REQUIREMENT:
Please state how many lines in the records below contain the word "from"; the number alone is the answer.
BEGIN DATA UNDER STUDY
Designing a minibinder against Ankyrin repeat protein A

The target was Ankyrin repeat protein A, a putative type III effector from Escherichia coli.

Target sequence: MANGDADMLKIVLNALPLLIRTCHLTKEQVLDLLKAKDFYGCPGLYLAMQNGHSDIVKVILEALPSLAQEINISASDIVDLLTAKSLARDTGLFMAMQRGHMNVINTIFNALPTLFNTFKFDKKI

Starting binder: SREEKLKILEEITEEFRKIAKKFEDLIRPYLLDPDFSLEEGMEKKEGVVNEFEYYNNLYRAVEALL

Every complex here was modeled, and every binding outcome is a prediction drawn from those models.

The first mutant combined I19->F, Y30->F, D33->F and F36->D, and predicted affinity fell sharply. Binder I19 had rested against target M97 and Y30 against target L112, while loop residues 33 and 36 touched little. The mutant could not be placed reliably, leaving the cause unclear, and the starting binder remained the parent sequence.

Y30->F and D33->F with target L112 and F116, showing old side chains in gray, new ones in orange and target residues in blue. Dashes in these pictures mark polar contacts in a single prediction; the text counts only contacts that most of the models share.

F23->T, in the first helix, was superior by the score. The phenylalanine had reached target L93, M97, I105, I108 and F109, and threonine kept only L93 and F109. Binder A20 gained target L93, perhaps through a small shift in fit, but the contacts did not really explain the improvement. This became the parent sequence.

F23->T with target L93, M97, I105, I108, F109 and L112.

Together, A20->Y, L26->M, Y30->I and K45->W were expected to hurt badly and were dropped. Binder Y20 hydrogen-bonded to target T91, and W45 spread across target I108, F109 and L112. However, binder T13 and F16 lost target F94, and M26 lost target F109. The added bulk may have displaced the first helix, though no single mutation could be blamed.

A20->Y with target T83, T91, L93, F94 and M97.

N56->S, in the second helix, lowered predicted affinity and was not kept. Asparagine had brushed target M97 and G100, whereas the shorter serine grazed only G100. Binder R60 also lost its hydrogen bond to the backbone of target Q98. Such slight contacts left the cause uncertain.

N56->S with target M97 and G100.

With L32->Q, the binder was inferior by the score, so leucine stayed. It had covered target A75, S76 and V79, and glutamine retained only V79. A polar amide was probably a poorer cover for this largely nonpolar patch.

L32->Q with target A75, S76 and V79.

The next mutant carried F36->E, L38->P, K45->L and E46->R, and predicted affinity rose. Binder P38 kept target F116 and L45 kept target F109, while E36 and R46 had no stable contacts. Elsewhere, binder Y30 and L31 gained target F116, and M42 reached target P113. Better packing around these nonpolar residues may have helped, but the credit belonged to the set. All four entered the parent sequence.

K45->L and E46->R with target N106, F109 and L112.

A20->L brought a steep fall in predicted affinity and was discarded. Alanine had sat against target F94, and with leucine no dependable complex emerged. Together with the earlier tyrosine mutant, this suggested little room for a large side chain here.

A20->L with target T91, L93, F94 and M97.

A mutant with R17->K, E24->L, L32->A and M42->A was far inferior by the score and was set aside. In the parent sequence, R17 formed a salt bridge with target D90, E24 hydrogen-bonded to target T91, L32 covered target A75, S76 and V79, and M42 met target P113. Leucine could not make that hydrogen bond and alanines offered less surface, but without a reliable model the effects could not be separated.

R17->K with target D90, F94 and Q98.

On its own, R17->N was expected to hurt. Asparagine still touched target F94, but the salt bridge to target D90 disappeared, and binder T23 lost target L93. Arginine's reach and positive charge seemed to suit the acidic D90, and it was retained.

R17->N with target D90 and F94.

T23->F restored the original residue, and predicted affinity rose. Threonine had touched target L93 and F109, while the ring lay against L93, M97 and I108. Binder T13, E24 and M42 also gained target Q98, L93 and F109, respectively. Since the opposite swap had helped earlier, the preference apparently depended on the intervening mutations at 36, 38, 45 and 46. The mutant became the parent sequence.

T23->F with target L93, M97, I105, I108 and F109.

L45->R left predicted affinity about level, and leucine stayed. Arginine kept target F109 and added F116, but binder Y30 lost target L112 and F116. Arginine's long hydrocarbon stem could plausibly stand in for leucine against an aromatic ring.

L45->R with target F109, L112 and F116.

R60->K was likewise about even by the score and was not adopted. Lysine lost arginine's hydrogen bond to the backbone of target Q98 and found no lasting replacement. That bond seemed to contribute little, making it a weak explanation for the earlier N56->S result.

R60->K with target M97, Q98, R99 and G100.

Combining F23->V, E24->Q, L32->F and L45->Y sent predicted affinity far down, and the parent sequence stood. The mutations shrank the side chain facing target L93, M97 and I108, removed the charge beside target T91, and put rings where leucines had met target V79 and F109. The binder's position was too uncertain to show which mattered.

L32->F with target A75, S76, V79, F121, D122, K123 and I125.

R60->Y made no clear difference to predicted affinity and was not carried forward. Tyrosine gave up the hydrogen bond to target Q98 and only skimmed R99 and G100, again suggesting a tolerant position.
END DATA UNDER STUDY
SOLUTION FOR THIS PROBLEM:
2